Axonal retrograde transport deficits after Dynlrb1 depletion. A: Representative kymographs of Lysotracker Red tracking on wild type and Dynlrb^tm1c/tm1c DRG neurons transduced for 96 h in culture as indicated (Ad5-Cre, Adenovirus5 expressing Cre-GFP) for 96 h. Diagonal lines indicate retrogradely moving carriers. B: Velocity distributions from the experiment shown in A, Mean ± SEM, n > 32 axons per group over 3 independent biological repeats. C: Fraction of moving versus stationary carriers in the experiment described in A. Mean ± SEM, *** p < .001, n > 32 axons per group over 3 independent biological repeats, two-way ANOVA. D: Representative kymographs of TeNT H_CT tracking on wild type and Dynlrb^tm1c/tm1c DRG neurons transduced for 96 h in culture as indicated.

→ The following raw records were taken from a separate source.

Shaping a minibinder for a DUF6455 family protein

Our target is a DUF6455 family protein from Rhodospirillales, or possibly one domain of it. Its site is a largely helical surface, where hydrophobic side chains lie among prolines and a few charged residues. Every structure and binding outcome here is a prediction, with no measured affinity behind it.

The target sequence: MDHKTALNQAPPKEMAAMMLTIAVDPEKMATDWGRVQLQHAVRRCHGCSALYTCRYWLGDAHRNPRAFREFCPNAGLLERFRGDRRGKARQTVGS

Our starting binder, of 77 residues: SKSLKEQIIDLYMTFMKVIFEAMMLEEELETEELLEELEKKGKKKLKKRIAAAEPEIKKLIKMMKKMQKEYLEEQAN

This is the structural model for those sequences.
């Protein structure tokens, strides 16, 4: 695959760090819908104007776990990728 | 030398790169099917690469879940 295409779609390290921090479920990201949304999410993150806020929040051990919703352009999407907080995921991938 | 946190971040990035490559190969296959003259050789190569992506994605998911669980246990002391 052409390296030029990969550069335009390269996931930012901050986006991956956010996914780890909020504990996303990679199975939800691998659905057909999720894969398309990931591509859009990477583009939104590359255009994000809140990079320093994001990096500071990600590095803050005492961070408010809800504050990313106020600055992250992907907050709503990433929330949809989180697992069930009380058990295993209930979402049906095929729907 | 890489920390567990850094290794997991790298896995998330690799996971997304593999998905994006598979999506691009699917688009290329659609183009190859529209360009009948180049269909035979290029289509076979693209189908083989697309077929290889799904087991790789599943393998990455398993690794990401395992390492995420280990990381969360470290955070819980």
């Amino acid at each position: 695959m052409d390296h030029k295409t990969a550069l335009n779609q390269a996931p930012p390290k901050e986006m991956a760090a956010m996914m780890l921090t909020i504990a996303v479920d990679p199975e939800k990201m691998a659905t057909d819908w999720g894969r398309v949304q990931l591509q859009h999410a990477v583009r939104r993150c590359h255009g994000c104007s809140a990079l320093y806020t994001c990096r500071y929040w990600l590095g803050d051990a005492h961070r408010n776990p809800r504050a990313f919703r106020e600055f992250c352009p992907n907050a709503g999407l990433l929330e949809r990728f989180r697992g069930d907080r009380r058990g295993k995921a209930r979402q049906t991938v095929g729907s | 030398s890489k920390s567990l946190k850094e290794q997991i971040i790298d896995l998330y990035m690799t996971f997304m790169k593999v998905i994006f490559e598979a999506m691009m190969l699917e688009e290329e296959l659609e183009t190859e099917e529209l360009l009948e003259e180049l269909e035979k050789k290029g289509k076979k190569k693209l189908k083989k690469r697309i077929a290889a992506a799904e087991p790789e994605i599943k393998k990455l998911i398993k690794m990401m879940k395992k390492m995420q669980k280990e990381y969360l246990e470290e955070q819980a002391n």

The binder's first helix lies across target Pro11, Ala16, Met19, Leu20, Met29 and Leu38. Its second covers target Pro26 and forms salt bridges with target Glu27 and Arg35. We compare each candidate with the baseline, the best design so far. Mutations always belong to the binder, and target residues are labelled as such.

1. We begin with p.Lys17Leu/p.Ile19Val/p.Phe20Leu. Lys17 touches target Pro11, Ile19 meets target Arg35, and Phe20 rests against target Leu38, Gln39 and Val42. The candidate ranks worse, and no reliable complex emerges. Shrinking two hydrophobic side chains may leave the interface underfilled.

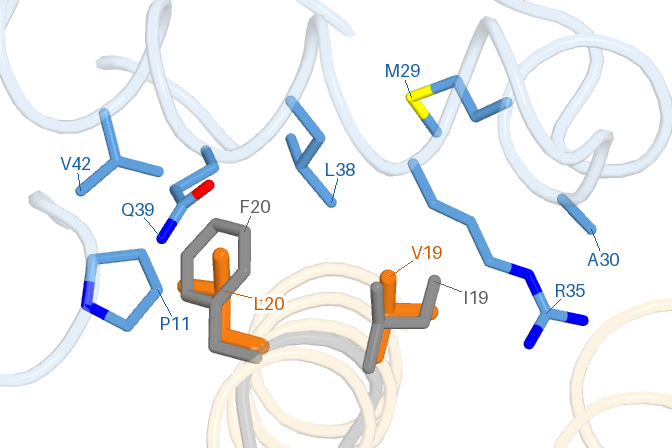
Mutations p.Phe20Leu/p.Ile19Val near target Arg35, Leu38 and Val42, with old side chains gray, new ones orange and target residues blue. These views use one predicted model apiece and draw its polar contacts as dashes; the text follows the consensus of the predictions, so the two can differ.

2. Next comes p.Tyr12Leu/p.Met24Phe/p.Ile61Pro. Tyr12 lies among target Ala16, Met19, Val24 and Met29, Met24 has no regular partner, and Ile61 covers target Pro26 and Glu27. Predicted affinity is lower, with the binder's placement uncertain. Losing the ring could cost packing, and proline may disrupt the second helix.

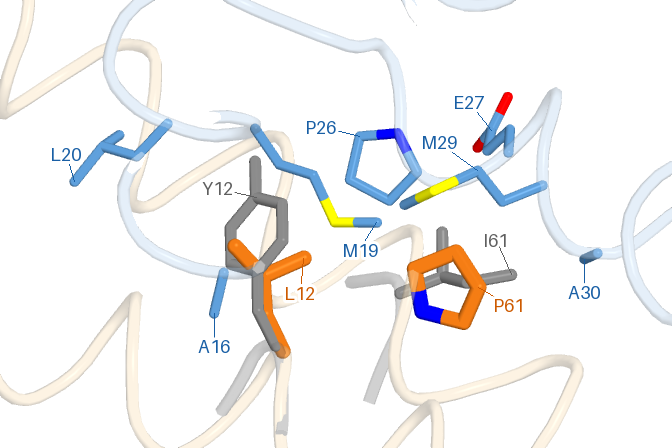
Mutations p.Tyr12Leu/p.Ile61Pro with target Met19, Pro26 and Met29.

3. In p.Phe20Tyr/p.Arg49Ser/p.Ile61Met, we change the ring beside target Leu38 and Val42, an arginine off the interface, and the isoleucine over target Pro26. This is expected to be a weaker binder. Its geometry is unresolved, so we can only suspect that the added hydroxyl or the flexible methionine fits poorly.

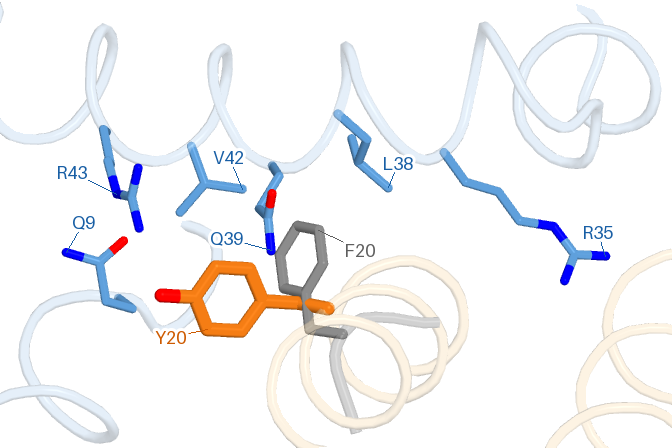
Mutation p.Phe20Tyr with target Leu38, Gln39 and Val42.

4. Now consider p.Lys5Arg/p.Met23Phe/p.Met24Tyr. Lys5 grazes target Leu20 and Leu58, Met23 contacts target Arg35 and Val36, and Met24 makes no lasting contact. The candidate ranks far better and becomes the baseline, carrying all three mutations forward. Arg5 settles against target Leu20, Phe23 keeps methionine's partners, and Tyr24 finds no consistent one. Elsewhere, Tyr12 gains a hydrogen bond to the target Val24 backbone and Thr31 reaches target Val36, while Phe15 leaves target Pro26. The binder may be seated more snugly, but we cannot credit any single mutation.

E: Velocity distributions from the experiment shown in (d). Mean ± SEM, n > 36 axons per group over 3 independent biological repeats. F: Fraction of moving versus stationary carriers in the experiment described in D. Mean ± SEM, ** p < .01, n > 36 axons per group over 3 independent biological repeats, two-way ANOVA.